La satisfacción que produce es, ante todo, una rendición total. En el acto de recibir la lluvia, no hay medias tintas: es un intercambio primal, donde el Amo marca su territorio de la forma más instintiva posible, y yo, el sumiso, acepto esa marca como un sello de pertenencia. No es solo físico; es psicológico, casi espiritual. Cuando siento el primer chorro caliente golpear mi piel –en el pecho, en la cara, en la boca abierta–, algo se rompe dentro de mí. Es como si todas las barreras sociales, todas las normas que nos enseñan desde niños sobre lo “bueno” y lo “puro”, se disolvieran en ese líquido ambarino. Me siento expuesto, vulnerable, pero al mismo tiempo, liberado. La humillación me eleva: soy el receptáculo de su esencia más básica, de algo que él expulsa y yo recibo con gratitud. Esa inversión de poder me produce un placer que roza lo adictivo porque me recuerda que, en la sumisión, encuentro mi fuerza, mi liberación. No soy débil por arrodillarme; soy valiente por hacerlo, por elegirlo.
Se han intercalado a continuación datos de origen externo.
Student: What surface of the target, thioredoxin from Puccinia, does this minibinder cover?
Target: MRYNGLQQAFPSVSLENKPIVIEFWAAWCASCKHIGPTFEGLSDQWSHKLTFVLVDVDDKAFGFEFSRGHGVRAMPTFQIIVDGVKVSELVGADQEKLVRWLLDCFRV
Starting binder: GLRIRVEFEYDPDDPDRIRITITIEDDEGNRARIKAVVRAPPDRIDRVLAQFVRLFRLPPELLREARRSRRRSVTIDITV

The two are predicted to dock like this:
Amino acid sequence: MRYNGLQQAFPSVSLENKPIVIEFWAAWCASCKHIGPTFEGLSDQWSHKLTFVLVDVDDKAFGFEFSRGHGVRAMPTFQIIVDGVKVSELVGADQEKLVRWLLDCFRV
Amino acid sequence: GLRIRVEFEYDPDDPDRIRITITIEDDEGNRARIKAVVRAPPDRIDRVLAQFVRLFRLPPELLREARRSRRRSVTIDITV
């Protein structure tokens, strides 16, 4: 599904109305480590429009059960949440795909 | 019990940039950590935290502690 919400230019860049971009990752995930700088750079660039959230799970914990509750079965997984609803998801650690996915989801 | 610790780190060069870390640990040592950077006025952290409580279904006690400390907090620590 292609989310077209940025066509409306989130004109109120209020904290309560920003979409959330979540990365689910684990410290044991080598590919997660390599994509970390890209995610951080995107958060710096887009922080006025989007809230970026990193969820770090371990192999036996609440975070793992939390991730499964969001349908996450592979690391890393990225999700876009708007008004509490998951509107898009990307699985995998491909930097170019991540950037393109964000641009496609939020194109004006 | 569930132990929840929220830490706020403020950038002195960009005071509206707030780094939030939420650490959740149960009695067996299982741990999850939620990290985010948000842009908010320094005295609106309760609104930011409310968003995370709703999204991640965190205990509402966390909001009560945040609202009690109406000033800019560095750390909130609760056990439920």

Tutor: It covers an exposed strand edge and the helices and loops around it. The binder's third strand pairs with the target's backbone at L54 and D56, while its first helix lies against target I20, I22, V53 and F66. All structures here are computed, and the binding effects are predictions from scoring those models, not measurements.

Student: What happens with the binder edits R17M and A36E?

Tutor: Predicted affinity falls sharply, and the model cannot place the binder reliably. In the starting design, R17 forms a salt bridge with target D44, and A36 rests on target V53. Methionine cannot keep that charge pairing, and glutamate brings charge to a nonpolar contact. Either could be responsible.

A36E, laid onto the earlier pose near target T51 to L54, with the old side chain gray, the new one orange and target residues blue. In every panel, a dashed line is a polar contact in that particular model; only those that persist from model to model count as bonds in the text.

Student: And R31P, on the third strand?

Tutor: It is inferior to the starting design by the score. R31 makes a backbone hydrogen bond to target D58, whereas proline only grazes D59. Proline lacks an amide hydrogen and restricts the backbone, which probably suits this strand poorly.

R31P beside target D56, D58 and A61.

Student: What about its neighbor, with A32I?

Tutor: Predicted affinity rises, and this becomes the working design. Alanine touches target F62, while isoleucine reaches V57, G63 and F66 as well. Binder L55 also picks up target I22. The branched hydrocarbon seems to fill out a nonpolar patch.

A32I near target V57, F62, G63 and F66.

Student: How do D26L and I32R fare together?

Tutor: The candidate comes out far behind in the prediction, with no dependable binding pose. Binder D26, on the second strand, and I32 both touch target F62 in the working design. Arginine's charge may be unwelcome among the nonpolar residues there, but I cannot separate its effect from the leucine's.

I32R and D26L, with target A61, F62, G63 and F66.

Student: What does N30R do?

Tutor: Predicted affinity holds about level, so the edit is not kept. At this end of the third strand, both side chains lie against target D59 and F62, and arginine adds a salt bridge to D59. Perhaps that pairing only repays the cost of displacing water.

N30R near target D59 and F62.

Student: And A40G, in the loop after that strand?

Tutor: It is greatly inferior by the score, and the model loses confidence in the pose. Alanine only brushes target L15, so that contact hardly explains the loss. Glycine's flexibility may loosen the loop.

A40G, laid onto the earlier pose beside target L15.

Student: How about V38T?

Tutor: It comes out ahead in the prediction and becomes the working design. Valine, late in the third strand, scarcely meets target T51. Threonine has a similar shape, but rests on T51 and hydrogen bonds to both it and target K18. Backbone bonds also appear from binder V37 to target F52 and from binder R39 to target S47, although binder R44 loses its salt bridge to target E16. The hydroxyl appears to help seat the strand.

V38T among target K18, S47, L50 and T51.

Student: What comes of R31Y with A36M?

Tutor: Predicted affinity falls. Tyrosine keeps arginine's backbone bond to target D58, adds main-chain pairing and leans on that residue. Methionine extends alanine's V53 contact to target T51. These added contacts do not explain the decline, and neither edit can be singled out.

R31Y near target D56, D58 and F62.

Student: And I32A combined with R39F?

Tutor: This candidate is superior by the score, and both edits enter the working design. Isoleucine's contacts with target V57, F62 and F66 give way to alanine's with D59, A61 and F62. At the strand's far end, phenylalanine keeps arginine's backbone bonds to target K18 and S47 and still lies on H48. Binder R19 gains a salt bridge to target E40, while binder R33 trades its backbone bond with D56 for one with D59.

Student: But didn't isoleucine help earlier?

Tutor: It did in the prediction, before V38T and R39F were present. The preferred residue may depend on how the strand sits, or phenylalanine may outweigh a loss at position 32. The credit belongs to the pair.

Y luego está el sabor, oh, el sabor… No es uniforme, como muchos piensan. Cada lluvia es única, un mapa de la vida del Amo en ese momento. He aprendido a valorar sus variaciones como un catador de vinos, pero de un fluido prohibido. Si ha bebido mucha agua, es ligera, casi insípida, con un toque salado sutil que me hace salivar, como un beso marino. Clara, casi transparente, con un color amarillo pálido que brilla bajo la luz de la habitación. Me gusta esa versión porque es gentil, fácil de digerir y de saborear. Pero cuando está concentrada –después de una noche de alcohol, por ejemplo–, el sabor se intensifica: amargo, áspero, con un regusto metálico que se pega al paladar y me obliga a tragar con esfuerzo. El color entonces es más oscuro, un dorado profundo, que chorrea por mi barbilla. Ese es el que más me desafía; el más exigente, me hace sentir sucio de verdad, pero en esa suciedad encuentro éxtasis. ¿Por qué? Porque me obliga a confrontar lo tabú. Tragar eso es aceptar lo que la sociedad rechaza, y en esa aceptación, me libero de juicios ajenos.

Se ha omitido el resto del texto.